Turning visual search time on its head

Abstract

Our everyday visual experience frequently involves searching for objects in clutter. Why are some searches easy and others hard? It is generally believed that the time taken to find a target increases as it becomes similar to its surrounding distractors. Here, I show that while this is qualitatively true, the exact relationship is in fact not linear. In a simple search experiment, when subjects searched for a bar differing in orientation from its distractors, search time was inversely proportional to the angular difference in orientation. Thus, rather than taking search reaction time (RT) to be a measure of target-distractor similarity, we can literally turn search time on its head (i.e. take its reciprocal 1/RT) to obtain a measure of search dissimilarity that varies linearly over a large range of target-distractor differences. I show that this dissimilarity measure has the properties of a distance metric, and report two interesting insights come from this measure: First, for a large number of searches, search asymmetries are relatively rare and when they do occur, differ by a fixed distance.

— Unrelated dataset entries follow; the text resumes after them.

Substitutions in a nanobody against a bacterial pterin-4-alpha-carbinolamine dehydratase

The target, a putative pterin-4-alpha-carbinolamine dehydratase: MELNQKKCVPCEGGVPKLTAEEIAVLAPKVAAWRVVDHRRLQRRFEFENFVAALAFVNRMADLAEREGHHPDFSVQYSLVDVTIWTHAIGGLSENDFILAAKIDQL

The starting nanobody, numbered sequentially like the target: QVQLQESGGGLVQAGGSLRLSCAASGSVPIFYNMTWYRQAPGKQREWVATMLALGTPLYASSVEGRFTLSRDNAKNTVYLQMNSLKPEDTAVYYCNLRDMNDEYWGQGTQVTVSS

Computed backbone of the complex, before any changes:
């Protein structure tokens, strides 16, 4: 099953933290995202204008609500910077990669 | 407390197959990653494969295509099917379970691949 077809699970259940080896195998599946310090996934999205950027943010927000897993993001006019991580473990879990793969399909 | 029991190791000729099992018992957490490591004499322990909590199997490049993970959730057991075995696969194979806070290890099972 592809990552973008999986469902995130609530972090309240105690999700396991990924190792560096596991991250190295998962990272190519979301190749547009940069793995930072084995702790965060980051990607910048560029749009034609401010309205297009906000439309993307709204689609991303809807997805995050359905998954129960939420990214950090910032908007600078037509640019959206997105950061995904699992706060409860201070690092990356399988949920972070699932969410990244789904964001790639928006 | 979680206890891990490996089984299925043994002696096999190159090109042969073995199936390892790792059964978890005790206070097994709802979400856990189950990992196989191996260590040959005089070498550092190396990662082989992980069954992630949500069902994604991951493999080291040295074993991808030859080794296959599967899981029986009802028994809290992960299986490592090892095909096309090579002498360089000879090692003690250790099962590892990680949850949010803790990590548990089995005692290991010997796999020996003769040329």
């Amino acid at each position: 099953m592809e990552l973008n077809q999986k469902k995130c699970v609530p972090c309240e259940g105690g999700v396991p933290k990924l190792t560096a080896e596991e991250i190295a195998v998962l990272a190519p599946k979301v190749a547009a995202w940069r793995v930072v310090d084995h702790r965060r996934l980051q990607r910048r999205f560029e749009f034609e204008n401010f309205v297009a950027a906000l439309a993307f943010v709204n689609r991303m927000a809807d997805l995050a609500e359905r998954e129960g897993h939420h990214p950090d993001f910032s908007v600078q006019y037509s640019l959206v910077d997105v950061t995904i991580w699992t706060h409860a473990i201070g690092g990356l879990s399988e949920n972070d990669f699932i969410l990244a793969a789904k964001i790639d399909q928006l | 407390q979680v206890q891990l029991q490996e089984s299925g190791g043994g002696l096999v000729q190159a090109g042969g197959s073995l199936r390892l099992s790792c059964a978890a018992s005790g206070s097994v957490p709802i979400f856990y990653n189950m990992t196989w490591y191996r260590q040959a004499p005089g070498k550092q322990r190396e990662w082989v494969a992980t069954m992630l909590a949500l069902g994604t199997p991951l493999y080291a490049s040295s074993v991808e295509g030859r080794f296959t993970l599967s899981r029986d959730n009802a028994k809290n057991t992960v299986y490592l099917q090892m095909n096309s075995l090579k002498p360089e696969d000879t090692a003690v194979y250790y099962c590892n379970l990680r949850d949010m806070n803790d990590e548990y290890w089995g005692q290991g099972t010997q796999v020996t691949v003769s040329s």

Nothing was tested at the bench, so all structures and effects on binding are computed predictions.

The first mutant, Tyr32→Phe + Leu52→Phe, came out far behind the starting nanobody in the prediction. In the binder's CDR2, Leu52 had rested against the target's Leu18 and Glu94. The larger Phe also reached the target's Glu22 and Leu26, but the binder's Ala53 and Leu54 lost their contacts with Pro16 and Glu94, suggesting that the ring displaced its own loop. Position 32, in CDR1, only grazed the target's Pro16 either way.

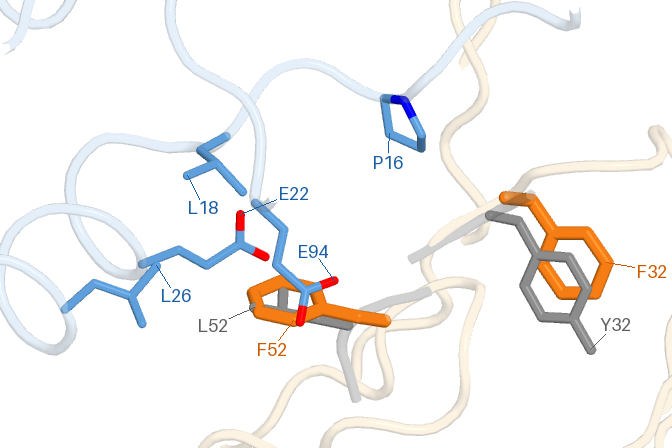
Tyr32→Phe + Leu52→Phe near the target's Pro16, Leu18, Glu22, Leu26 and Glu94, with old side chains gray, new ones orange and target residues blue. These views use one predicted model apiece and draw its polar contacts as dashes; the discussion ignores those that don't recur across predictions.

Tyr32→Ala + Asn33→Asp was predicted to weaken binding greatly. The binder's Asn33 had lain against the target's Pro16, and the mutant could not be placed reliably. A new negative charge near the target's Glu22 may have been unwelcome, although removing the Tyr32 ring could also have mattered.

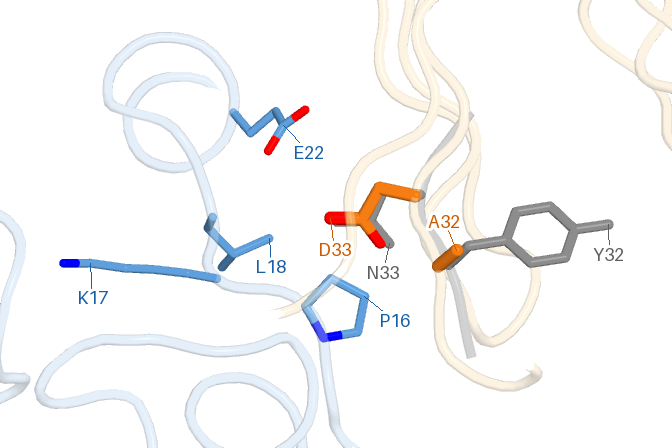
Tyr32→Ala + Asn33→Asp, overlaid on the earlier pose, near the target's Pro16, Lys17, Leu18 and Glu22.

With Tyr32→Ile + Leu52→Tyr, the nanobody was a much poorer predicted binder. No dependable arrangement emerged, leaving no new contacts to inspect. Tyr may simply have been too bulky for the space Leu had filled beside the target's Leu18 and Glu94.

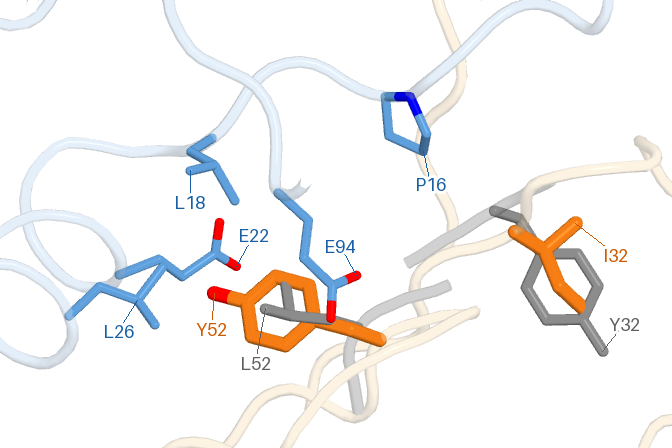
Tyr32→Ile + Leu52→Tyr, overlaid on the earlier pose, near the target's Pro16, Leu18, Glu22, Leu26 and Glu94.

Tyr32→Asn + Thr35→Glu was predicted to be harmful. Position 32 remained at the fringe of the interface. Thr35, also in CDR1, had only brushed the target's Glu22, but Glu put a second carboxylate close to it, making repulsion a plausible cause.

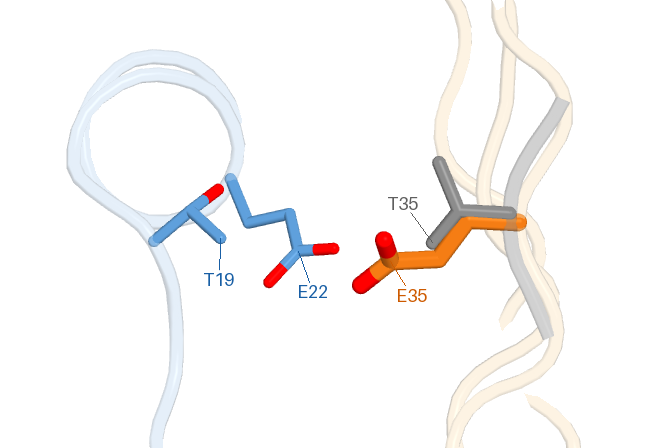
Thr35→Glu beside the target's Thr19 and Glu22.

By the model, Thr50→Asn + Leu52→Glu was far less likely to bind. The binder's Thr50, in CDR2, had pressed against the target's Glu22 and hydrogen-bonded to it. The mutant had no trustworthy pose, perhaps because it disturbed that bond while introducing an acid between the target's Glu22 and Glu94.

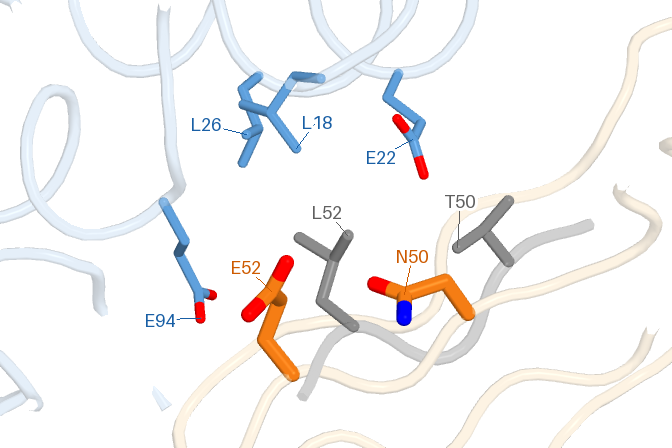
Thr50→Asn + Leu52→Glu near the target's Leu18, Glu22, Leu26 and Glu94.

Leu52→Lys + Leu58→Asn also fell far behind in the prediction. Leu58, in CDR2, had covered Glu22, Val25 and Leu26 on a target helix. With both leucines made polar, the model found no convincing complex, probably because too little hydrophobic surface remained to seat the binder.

Second, search distances can be used to elucidate object representations that underlie search - for example, these representations are roughly invariant to three-dimensional view. Finally, search distance has a straightforward interpretation in the context of accumulator models of search, where it is proportional to the discriminative signal that is integrated to produce a response. This is consistent with recent studies that have linked this distance to neuronal discriminability in visual cortex. Thus, while search time remains the more direct measure of visual search, its reciprocal also has the potential for interesting and novel insights.

Figure 1

Subjects performed oddball visual search for a bar that differed in orientation from multiple identical distractors (Experiment 1). (A) Visual search reaction time (RT) plotted against difference in orientation between the target and distractors. Observed reaction times (dots) are shown with error bars representing standard error of the mean (s.e.m). These data were fit using a linear fit (dashed lines), an inverse fit (i.e. a linear fit on 1/RT versus orientation difference; thick line) and a sigmoid fit to 1/RT (thin line). (B) Reciprocal of search time, 1/RT, plotted against the orientation difference (dots with error bars representing s.e.m). These data were fit using a linear fit on orientation differences below 30 degrees (thick line) and using a sigmoid function (thin line).

Figure 2

Subjects performed multiple visual searches involving all possible pairs of 48 images with each image in a pair as target or distractor (Experiment 2). For each triplet of images (A, B, C) – depicted schematically above the plot – the pairwise dissimilarity measurements (1/RT) were denoted by d_AB, d_BC and d_AC. If 1/RT is a distance metric, it should satisfy the triangle inequality. In other words, each of these distances (plotted on the y-axis, depicted as d_AC) must be smaller than the sum of the other two (plotted on the x-axis, depicted as d_AB + d_BC). The inset shows the histogram of the difference (d_AB+ d_BC – d_AC) across all triplets. Triplets with a difference less than zero (in the inset plot) or triplets that fall below the y = x line (in the scatter plot) violate the triangle inequality. Such violations occurred only in 143 of 51,888 triplets, i.e. in 0.2% of all triplets.

Figure 3

Asymmetry analysis. (A) A total of 69 of 1128 image pairs in Experiment 2 showed a statistically significant asymmetry. For each of these image pairs, the discriminability (1/RT) of the search involving the easy target is plotted against the discriminability of the hard target. The data was fit using a straight line with slope of nearly 1. (B) The same data represented using search times (RT). For the same 69 image pairs, the search times for the easy target are plotted against the search times for the hard target. The data suggest that the size of the asymmetry increases in proportion to the average search time. (C) Illustration of how asymmetries differing by a constant amount in Δd (as shown in A) might give rise to RT differences that increase with the mean (as shown in B) – see text for details.

Figure 4

Visualization of search distances using multi-dimensional scaling (Experiment 2). Multi-dimensional scaling was performed on all 276 pair-wise search distances (1/RT) between 24 images (6 objects x 4 views each), to find the best-fitting two-dimensional coordinates such that their distances match the observed pair-wise distances. The resulting plot shows clustering of objects by view as well as mirror confusion between left & right views.